Fishing advocates haven’t helped themselves with a sketchy TV ad that fudges the truth. The ad claims that if the monument is expanded, consumers wouldn’t be able “to eat fresh, local fish anymore” and that Native Hawaiians don’t support the expansion. But Hawaii longliners would have little trouble catching their ahi quota under the expansion, and though some Native Hawaiians oppose the proposal, a group of seven prominent Hawaiians took part in drafting the request to President Obama to expand the monument earlier this year.

Hawaii commercial fishers set a strong standard in observing best practices and doing their part to maintain the health of fish species and the marine ecosystem around Hawaii.

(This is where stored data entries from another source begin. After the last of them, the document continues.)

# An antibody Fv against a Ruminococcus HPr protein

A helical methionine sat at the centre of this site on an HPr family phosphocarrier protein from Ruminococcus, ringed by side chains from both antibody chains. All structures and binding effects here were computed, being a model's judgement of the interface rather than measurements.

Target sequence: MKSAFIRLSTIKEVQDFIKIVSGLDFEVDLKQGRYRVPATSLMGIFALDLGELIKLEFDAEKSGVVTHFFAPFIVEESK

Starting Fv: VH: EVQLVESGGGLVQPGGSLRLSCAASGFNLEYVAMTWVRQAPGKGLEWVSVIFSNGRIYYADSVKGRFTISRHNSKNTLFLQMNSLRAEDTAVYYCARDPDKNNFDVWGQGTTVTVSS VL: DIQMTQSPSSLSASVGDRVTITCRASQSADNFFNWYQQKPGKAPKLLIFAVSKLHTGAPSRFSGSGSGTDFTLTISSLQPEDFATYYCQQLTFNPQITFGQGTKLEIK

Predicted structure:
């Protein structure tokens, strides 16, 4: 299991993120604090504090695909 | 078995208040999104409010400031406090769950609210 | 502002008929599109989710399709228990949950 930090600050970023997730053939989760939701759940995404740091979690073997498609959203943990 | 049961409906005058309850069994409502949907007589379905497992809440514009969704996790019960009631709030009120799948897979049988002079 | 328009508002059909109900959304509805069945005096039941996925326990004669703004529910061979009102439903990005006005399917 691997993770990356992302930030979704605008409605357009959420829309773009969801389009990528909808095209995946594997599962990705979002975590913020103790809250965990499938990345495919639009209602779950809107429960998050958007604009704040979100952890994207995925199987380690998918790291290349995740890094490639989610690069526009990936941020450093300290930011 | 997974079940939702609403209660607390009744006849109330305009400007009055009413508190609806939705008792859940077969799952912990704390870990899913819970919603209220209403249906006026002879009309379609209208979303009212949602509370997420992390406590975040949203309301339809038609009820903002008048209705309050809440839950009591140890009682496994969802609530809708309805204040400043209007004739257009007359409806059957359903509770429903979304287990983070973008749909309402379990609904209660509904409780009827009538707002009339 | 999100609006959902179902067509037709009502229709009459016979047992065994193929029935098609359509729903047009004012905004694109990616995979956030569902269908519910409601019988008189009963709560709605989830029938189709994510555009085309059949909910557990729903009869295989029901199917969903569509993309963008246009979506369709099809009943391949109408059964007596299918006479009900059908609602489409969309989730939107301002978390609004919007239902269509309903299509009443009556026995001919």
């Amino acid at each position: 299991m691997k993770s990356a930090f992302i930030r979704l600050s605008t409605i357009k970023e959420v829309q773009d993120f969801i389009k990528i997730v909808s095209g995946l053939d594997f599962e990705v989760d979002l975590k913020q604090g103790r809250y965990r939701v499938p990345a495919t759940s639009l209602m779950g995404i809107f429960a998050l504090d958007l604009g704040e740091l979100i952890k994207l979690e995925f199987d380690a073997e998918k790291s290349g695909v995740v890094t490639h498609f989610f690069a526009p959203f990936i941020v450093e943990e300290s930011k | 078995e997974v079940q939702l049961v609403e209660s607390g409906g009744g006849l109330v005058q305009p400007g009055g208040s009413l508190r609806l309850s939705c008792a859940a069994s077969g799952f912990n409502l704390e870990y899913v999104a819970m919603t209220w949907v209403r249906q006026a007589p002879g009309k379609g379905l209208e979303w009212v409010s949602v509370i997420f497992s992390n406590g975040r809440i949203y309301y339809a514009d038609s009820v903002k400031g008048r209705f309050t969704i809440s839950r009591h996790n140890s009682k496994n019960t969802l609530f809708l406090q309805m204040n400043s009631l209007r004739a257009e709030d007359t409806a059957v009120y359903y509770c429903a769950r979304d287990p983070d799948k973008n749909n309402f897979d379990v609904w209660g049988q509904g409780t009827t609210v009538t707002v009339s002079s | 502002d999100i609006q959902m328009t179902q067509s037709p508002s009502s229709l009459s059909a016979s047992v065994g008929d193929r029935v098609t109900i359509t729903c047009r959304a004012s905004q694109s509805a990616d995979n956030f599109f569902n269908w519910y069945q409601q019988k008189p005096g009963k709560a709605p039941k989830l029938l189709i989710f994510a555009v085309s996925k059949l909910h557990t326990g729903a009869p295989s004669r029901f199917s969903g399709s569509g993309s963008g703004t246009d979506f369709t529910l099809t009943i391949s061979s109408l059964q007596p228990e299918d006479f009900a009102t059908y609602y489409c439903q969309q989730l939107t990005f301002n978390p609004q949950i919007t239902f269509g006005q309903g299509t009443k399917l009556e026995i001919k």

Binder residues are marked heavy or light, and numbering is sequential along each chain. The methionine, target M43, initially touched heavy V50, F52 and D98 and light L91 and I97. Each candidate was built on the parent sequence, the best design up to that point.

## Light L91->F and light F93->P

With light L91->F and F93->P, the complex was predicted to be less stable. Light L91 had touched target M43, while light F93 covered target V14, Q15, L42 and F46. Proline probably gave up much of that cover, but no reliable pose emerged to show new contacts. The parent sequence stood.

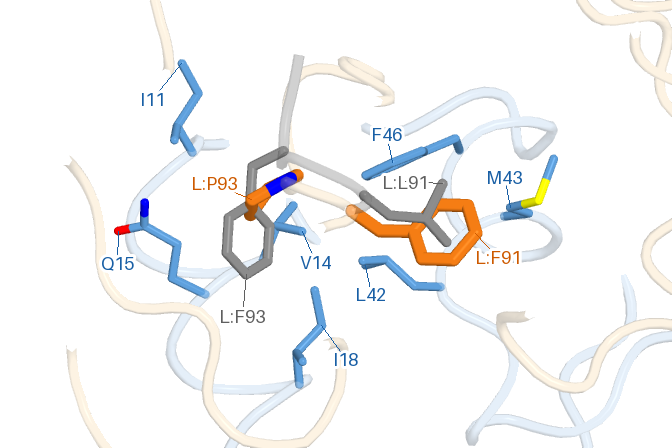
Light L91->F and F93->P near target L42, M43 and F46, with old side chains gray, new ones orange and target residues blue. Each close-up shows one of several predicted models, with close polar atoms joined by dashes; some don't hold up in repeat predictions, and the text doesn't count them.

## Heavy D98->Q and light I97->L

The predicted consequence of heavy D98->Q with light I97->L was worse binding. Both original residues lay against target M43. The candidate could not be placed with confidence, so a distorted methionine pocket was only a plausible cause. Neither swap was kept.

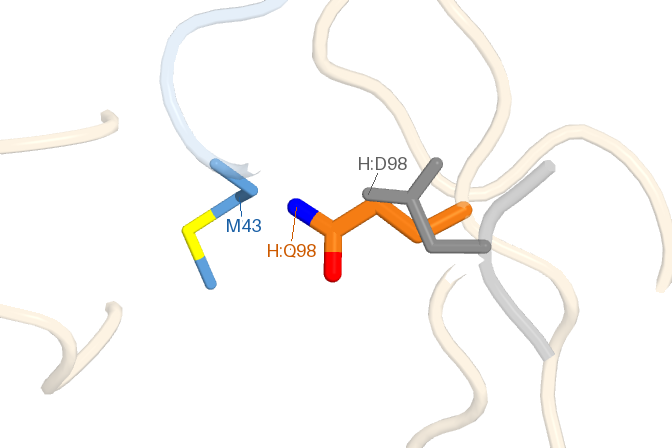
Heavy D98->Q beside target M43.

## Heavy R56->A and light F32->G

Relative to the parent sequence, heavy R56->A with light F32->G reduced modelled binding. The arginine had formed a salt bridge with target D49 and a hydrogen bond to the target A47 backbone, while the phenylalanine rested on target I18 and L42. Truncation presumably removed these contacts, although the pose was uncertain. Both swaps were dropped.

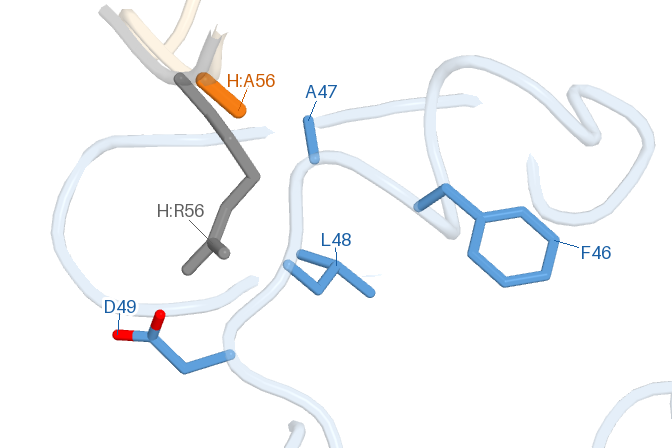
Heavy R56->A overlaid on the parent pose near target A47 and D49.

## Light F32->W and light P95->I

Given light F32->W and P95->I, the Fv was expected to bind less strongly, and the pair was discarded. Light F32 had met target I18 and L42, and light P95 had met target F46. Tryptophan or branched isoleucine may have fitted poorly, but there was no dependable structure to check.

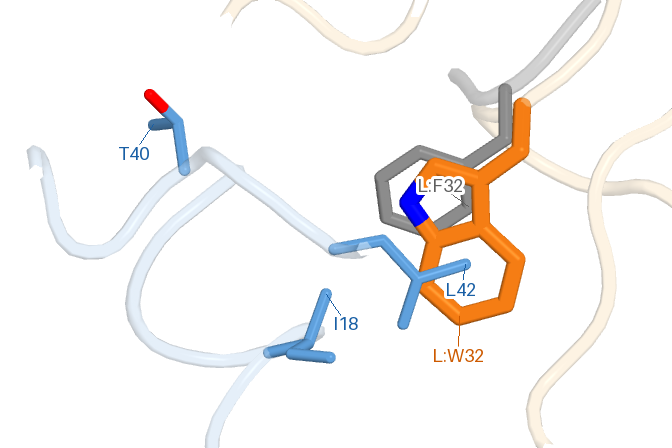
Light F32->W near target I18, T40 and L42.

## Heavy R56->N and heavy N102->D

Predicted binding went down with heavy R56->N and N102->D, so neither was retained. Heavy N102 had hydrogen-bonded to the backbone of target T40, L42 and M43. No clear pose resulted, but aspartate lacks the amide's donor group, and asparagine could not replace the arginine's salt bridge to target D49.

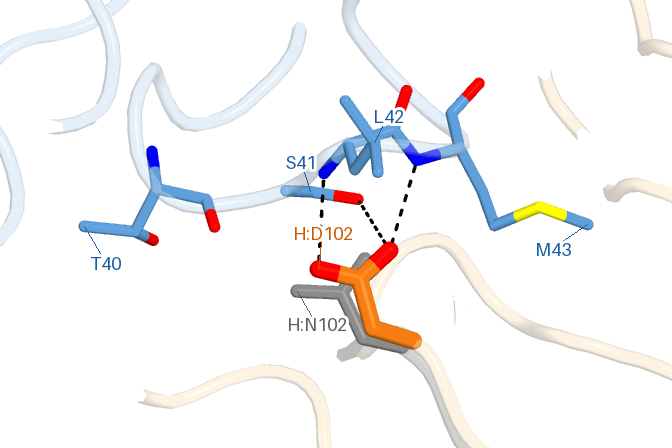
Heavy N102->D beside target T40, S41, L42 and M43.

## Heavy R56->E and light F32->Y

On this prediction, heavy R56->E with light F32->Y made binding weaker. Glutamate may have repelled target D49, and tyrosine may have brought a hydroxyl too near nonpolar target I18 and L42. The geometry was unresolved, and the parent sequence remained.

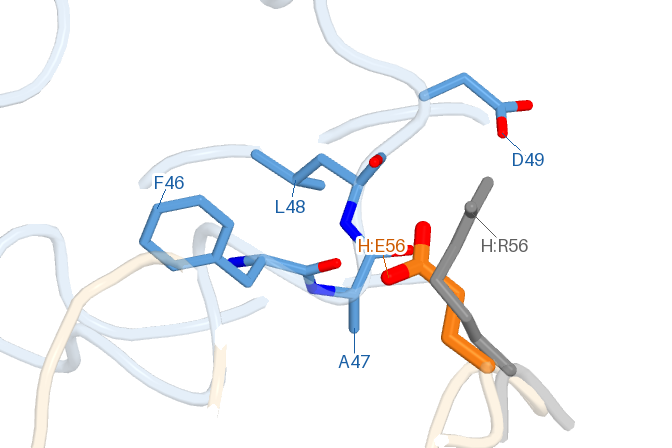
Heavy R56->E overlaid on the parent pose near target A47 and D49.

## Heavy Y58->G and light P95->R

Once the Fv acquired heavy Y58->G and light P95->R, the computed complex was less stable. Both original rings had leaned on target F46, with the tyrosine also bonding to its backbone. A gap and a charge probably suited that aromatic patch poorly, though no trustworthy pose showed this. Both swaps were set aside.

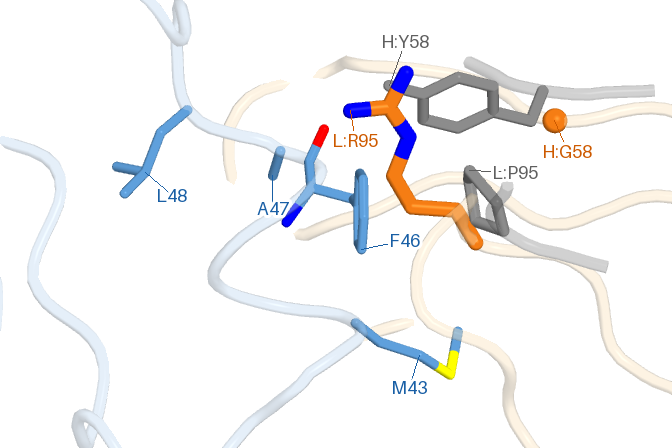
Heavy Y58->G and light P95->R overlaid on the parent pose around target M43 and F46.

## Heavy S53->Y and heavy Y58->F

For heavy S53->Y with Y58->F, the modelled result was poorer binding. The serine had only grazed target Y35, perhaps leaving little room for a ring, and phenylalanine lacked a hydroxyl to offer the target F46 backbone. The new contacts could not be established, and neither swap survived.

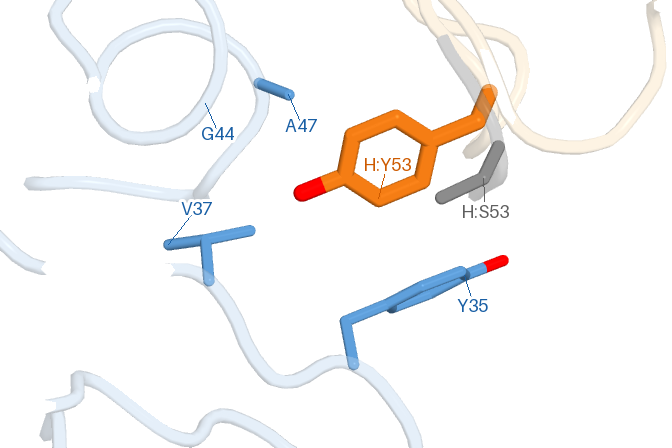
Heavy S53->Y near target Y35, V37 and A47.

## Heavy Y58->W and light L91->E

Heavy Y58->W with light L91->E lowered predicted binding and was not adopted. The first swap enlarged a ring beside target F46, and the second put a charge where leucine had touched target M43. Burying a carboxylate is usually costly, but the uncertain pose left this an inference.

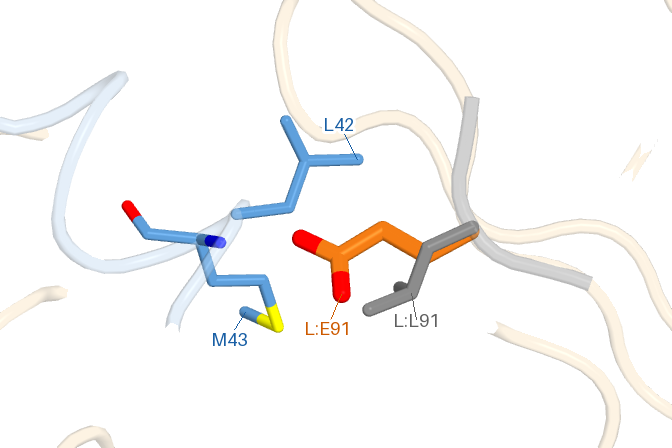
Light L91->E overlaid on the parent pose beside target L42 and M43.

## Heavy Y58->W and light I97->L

They also raise legitimate concerns about the lack of adequate oversight for foreign fishing vessels that enter U.S. waters and the lack of fisheries observers on much of the foreign fleet.

Their efforts in this matter would have been better served by a campaign that spoke to those issues than by ads that sought to exploit Native Hawaiian fears and dramatically overstate the consumer impact of an expanded monument.

The state Environmental Council, which serves as Gov. David Ige’s primary community advisory group on matters related to the natural world, is due to take up this matter on Friday. We encourage council members to make a strong recommendation to the governor to back the expansion proposal and for Ige to add his support to that of the growing number of elected officials, scientists, Native Hawaiians, fishers and other stakeholders encouraging approval by the president.

If Obama remains interested in moving forward on the monument proposal, he may need to do so quickly. An amendment passed the U.S. House of Representatives on Tuesday along party lines that would block funding for any national marine monument designated by the president. The matter must still pass the Senate and conference committee, and those considerations are expected to be complete no later than Sept. 30.

The president is thought to be preparing a decision earlier than that, though — in time for the September meetings of the massive International Union for Conservation of Nature that is expected to bring more than 10,000 scientists and conservationists to Honolulu. That conference will provide a global spotlight for a historic decision of international importance and serve as an opportunity for Hawaii to show its regard for the physical environment that makes our islands and the waters around them one of the most iconic destinations in the world.